ノラネコの呑んで観るシネマ

ソウルの春のノラネコの呑んで観るシネマのレビュー・感想・評価

ソウルの春(2023年製作の映画)
4.8
朴正煕大統領暗殺直後、軍内部の秘密組織ハナ会が権力を掌握した、いわゆる“粛軍クーデター”が起こった1979年12月12日の一夜を描く、むちゃくちゃ面白い歴史ドラマ。
史実をもとにしたフィクションとうたっているが、事態の流れはほぼ史実通りで、盛ってる部分も知る限り少ない。

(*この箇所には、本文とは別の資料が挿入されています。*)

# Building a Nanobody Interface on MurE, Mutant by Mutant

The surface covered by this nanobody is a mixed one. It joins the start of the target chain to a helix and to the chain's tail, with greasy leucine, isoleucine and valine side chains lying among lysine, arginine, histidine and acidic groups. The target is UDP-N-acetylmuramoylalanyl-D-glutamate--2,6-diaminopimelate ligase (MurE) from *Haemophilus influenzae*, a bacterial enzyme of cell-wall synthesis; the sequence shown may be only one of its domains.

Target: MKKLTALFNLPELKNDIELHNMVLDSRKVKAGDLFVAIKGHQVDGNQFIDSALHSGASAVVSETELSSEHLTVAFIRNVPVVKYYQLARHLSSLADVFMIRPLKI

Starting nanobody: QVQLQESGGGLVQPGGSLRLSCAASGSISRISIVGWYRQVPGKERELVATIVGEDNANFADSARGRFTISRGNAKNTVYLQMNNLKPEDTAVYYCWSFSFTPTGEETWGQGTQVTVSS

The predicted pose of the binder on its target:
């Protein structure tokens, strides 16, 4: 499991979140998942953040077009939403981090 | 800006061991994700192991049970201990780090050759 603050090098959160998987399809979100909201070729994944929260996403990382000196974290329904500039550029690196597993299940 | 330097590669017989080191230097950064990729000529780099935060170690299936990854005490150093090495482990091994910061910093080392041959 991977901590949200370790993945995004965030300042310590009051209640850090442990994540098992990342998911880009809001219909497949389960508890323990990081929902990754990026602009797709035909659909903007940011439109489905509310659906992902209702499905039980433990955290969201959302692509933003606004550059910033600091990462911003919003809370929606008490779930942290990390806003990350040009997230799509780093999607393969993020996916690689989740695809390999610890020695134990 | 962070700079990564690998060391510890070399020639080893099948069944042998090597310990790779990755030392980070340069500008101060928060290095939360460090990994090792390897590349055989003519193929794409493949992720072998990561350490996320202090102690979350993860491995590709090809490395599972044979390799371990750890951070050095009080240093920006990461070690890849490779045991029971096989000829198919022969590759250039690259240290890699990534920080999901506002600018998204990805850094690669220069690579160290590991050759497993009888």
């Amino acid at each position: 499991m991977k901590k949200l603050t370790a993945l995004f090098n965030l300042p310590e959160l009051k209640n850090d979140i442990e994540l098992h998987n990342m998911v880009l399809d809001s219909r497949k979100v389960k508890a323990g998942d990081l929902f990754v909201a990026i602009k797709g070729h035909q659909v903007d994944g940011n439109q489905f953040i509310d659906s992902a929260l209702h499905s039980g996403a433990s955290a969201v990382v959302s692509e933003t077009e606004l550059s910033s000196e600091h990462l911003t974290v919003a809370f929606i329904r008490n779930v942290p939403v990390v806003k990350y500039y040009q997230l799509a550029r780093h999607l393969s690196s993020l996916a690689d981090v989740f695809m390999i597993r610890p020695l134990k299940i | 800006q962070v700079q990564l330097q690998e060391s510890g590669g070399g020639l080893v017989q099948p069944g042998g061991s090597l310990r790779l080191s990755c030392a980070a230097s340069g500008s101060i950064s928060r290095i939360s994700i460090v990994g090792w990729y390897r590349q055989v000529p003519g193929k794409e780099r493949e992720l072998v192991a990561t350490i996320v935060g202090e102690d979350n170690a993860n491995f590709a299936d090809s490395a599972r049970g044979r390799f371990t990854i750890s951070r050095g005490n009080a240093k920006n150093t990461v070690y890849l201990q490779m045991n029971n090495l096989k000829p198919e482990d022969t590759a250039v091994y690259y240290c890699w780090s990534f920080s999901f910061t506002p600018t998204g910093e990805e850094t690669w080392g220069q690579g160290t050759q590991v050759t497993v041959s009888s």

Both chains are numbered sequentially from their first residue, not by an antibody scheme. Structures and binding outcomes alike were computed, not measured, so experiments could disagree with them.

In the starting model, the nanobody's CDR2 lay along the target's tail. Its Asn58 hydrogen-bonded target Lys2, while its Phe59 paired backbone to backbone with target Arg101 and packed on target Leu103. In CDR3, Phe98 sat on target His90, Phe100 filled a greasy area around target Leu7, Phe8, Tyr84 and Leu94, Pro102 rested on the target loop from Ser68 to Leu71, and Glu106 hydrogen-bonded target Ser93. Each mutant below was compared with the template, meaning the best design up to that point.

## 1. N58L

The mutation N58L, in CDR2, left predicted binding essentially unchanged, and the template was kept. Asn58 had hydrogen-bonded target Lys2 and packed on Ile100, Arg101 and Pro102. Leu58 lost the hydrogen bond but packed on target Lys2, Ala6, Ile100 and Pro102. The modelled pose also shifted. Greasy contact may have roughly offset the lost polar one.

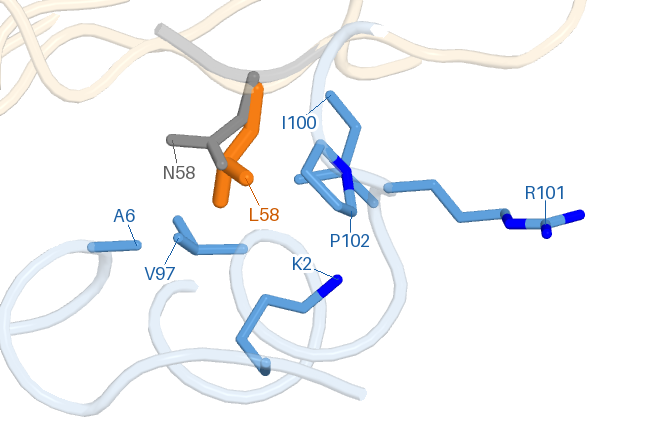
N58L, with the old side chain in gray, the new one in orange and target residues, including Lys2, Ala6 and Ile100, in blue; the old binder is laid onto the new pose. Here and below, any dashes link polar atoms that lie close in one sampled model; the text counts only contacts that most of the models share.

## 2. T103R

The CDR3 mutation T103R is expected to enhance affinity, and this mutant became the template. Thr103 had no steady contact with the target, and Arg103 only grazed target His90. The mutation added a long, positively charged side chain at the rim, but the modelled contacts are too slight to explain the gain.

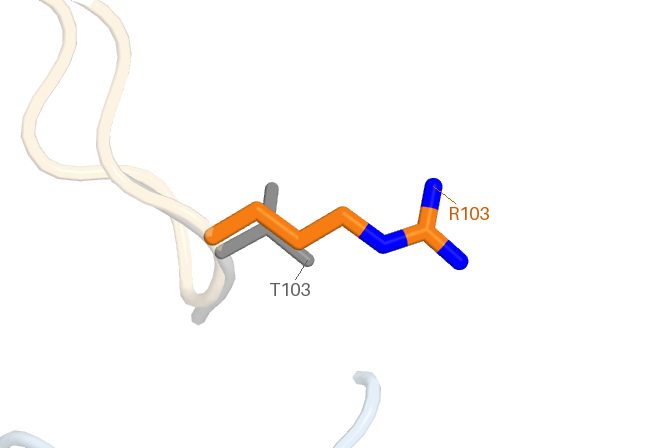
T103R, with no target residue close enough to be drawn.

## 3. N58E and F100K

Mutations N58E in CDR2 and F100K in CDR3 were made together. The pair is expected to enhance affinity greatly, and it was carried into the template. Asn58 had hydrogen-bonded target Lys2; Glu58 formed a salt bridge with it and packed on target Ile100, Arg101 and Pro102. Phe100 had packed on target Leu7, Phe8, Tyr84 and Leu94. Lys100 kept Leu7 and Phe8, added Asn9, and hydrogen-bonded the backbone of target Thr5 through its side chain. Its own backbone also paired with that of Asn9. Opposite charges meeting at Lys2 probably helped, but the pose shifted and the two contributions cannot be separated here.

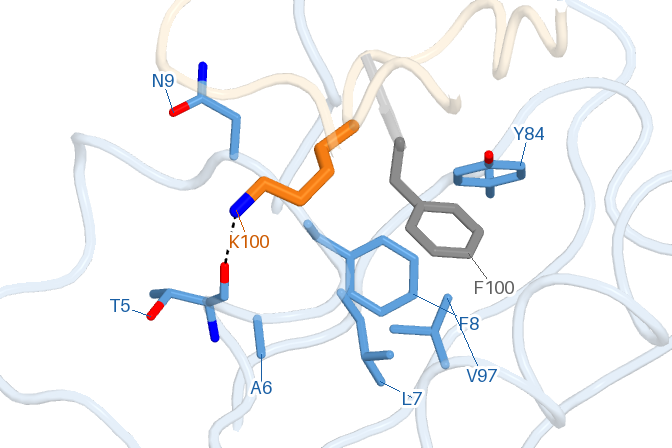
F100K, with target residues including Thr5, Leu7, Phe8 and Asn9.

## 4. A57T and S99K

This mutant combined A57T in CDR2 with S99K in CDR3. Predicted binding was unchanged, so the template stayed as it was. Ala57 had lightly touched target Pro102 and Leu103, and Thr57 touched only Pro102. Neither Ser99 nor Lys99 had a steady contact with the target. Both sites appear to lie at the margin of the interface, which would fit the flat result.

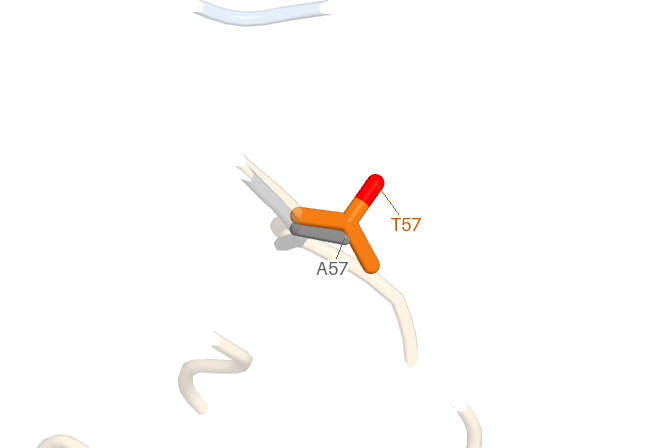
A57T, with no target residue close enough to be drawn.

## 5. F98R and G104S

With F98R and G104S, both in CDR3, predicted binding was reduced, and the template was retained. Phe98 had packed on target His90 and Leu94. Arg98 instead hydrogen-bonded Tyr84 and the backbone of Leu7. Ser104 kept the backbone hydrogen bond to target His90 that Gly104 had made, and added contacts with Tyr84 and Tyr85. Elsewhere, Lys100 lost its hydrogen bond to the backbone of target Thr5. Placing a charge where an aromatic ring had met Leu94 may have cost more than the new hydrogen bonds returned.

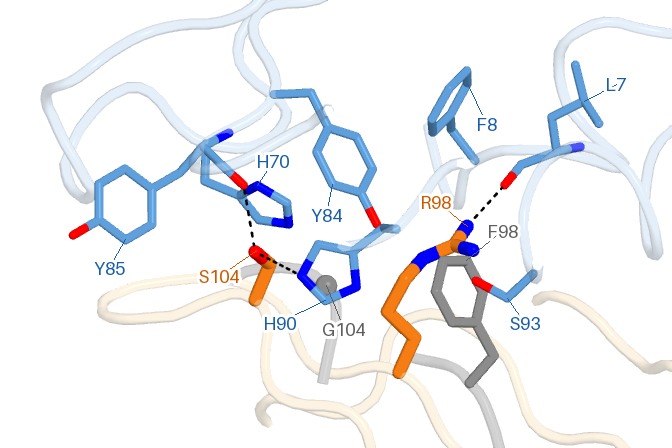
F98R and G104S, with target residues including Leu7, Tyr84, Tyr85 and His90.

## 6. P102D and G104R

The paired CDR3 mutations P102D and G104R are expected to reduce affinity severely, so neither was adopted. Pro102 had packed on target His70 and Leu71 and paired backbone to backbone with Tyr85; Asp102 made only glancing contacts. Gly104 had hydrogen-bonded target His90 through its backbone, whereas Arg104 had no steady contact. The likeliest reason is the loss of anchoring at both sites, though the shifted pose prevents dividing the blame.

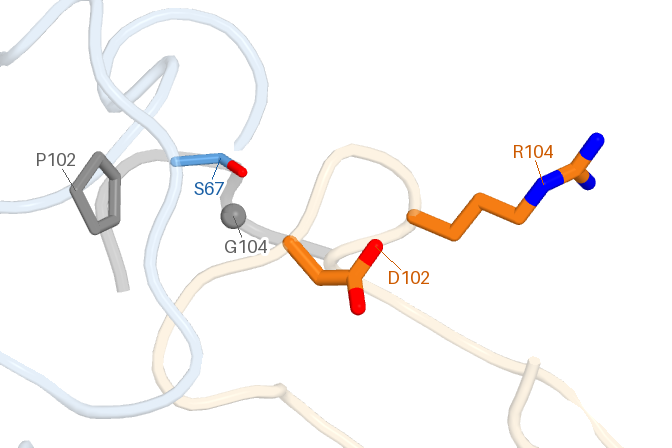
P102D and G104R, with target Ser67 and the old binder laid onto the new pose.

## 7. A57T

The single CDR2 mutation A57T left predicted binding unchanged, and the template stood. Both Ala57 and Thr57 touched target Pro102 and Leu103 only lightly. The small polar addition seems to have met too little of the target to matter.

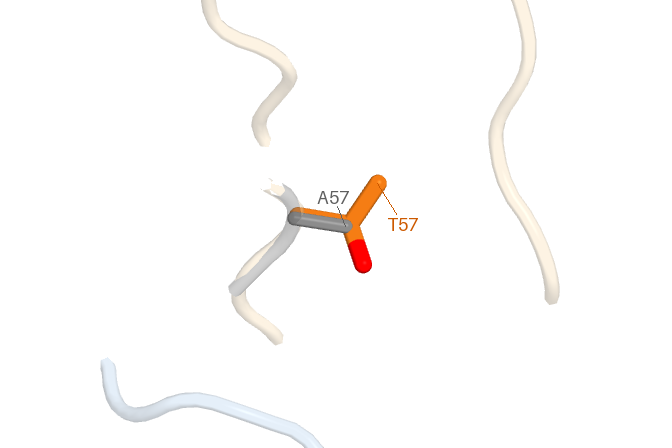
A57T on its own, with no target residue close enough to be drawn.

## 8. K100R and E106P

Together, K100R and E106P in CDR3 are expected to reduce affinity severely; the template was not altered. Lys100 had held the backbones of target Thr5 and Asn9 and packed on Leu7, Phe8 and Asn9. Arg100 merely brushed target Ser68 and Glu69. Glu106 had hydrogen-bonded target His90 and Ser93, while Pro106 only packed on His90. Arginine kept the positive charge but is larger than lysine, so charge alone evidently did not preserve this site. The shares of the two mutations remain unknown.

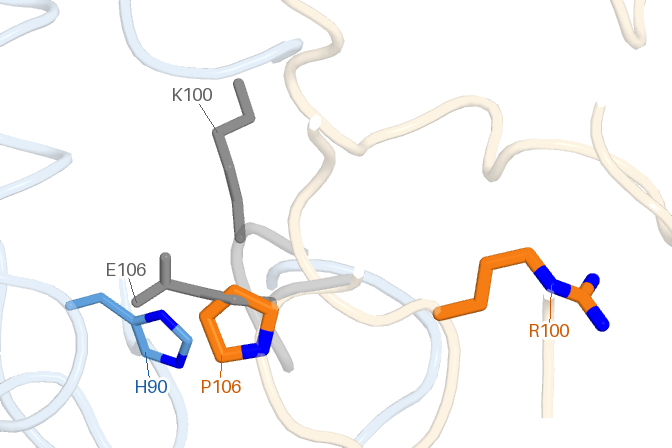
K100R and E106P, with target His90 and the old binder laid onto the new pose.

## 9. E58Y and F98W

ドラマの軸となるのは、ファン・ジョンミンが怪演するクーデターの首謀者で後の大統領チョン・ドゥグァンと、チョン・ウソン演じる首都警備司令官のイ・テシンの、軍人としても人間としても全く対照的な二人なのだが、最終的にクーデターが成功したことは誰でも知っている事実。

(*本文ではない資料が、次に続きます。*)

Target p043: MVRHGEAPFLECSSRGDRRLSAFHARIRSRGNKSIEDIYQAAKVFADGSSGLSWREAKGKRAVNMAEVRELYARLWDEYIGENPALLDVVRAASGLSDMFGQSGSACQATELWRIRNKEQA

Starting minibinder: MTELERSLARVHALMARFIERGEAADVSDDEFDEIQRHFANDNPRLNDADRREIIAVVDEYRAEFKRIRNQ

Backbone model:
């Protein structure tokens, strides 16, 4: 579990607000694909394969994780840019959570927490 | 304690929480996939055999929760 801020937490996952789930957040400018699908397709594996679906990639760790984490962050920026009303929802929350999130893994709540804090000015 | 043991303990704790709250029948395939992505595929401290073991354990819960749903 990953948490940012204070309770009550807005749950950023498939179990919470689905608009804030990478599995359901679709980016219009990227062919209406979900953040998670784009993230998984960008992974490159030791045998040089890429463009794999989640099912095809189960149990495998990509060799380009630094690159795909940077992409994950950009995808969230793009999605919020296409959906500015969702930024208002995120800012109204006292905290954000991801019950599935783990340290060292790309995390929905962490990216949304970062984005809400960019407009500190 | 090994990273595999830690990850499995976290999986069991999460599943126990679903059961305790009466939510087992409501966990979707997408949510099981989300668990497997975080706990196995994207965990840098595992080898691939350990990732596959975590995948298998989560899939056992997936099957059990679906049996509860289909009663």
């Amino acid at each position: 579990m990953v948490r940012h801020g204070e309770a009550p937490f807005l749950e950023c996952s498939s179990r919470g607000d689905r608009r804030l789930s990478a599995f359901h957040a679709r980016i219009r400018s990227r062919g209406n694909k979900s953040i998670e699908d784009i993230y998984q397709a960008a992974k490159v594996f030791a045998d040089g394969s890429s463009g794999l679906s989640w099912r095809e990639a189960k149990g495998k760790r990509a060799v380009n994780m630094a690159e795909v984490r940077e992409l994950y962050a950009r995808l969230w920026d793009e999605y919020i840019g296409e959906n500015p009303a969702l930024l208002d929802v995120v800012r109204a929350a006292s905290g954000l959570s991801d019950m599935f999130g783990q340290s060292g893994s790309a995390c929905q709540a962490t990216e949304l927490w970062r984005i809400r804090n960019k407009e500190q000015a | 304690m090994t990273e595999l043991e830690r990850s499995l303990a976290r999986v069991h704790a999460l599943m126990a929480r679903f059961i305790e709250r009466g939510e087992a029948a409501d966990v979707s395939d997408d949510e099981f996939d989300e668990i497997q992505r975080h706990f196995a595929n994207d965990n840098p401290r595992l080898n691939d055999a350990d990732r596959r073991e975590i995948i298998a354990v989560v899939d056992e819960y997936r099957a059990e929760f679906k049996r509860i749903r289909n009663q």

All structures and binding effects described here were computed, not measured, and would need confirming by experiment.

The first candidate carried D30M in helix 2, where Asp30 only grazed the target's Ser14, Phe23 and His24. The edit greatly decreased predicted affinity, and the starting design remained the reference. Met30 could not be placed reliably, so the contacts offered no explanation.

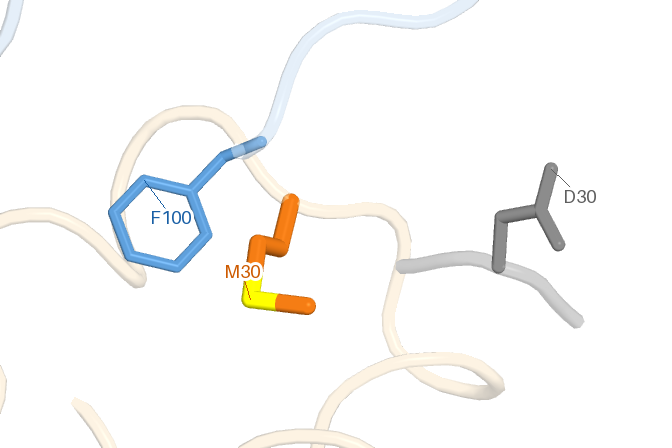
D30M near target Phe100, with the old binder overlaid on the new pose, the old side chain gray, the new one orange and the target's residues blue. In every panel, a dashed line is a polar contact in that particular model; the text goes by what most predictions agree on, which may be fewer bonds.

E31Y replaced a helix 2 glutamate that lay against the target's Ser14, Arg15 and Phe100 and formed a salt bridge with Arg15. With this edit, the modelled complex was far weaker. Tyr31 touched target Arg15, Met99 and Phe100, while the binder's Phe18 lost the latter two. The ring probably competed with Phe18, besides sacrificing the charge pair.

いったいどうやって映画的に盛り上げるのか?と思ったが、イ・テシンを中心とした軍とハナ会側の反乱軍、両者の有利不利の潮目が目まぐるしく入れ替わる。
基本史実なので不謹慎かも知れないが、これはまさしく首都ソウルを舞台としたボードゲームだ。
劇中でもチョン・ドゥグァンがクーデター計画を碁に例える描写があるが、個人的には同じ軍という組織に裏表があるあたり、オセロゲームを連想してしまった。

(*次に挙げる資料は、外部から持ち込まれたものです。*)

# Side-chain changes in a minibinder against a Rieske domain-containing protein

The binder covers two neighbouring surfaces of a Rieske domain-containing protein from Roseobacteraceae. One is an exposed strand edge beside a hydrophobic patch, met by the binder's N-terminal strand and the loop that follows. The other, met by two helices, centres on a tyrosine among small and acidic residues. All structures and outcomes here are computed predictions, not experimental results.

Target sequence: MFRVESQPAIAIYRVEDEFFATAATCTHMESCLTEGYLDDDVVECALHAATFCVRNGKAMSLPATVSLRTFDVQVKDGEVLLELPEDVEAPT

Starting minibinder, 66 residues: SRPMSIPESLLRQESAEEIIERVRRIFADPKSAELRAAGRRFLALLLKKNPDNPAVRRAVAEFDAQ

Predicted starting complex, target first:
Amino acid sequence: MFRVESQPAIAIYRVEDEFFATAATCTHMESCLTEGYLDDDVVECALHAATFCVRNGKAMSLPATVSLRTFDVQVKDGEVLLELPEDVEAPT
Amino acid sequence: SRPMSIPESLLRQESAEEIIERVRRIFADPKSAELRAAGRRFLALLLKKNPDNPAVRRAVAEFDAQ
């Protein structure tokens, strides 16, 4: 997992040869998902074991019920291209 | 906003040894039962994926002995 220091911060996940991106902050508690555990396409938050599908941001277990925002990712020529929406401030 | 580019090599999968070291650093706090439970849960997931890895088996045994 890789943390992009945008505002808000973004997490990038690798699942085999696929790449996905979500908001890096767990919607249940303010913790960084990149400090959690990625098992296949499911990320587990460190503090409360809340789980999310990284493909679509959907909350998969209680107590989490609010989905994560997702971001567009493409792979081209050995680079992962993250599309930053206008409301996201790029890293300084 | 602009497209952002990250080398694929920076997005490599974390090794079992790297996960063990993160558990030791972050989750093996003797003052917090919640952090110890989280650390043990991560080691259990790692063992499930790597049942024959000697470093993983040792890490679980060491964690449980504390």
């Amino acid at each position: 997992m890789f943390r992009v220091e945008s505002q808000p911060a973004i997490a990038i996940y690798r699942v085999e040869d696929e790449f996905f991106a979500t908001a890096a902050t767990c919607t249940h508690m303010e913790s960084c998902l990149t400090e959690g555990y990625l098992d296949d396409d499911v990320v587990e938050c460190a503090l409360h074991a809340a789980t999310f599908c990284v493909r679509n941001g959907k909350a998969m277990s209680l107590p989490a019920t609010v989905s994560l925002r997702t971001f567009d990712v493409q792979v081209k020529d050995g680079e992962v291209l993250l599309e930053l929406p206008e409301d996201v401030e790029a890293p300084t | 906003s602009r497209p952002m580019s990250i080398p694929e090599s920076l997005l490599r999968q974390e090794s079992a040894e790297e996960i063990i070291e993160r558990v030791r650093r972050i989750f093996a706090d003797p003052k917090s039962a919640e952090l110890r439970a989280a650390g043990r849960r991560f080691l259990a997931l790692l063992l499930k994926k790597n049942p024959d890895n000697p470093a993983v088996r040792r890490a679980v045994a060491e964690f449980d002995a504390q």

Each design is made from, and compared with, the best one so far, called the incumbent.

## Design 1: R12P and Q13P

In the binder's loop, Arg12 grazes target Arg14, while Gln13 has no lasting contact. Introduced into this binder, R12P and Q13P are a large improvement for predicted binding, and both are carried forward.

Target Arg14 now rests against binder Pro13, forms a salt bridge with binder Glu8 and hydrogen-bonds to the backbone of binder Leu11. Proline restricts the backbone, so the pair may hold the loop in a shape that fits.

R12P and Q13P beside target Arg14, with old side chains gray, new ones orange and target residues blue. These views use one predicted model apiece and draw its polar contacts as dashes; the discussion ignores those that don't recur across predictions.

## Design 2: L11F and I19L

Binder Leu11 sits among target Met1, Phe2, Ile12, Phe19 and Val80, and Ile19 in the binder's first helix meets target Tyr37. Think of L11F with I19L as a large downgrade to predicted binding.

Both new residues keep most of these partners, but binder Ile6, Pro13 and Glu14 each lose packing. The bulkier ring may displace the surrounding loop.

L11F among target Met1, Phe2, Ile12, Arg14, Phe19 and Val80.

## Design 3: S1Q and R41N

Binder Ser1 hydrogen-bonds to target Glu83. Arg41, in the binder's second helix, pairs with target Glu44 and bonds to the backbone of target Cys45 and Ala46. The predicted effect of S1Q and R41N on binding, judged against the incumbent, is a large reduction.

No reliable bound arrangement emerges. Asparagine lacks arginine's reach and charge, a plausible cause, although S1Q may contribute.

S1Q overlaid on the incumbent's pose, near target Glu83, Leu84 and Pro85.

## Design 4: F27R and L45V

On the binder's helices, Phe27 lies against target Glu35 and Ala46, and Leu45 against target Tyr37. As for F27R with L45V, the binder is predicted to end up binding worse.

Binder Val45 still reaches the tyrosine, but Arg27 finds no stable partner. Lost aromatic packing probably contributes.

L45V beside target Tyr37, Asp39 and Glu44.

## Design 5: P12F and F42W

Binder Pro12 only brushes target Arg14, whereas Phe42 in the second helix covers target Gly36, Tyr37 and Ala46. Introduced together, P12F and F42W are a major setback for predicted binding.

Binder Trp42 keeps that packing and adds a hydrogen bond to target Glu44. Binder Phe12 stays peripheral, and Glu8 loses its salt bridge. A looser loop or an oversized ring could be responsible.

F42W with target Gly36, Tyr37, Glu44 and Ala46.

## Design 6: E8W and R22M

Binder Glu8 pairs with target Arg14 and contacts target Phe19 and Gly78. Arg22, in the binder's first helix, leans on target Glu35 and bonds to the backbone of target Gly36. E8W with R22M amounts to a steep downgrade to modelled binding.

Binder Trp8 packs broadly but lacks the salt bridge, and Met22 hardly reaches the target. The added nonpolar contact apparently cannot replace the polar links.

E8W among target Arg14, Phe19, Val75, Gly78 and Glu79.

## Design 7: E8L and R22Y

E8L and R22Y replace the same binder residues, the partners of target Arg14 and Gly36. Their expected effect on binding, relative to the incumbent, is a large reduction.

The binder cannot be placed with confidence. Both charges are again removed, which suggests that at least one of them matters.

ハナ会は軍内部にあちこちに浸透していて、誰がハナ会の手下なのか、どちらが先に配下の戦闘部隊をソウルに入れるか、行方不明の国防部長官の身柄はどこにあるのか、幾つもの要素が複雑に絡み合い、一時も弛緩する時間がない。
面白い映画は何度観ても面白いように、国の支配を巡るグレートゲームは、結末が分かっていても面白いのである。
この時代を舞台とした作品に必ず出てくるチョン・ドゥファン(本作ではドゥグァン)元大統領、ほとんどの作品で特に政治的ビジョンも無く、権力が欲しいだけのずる賢い小物というキャラクターが変わらないのだよな。
現代史の人物だから、とことん研究され尽くされているのだろう。
因果応報と言えばそれまでだが、かつて自分が支配した国でこんな風に描かれること、本人はどう思っていたのだろう。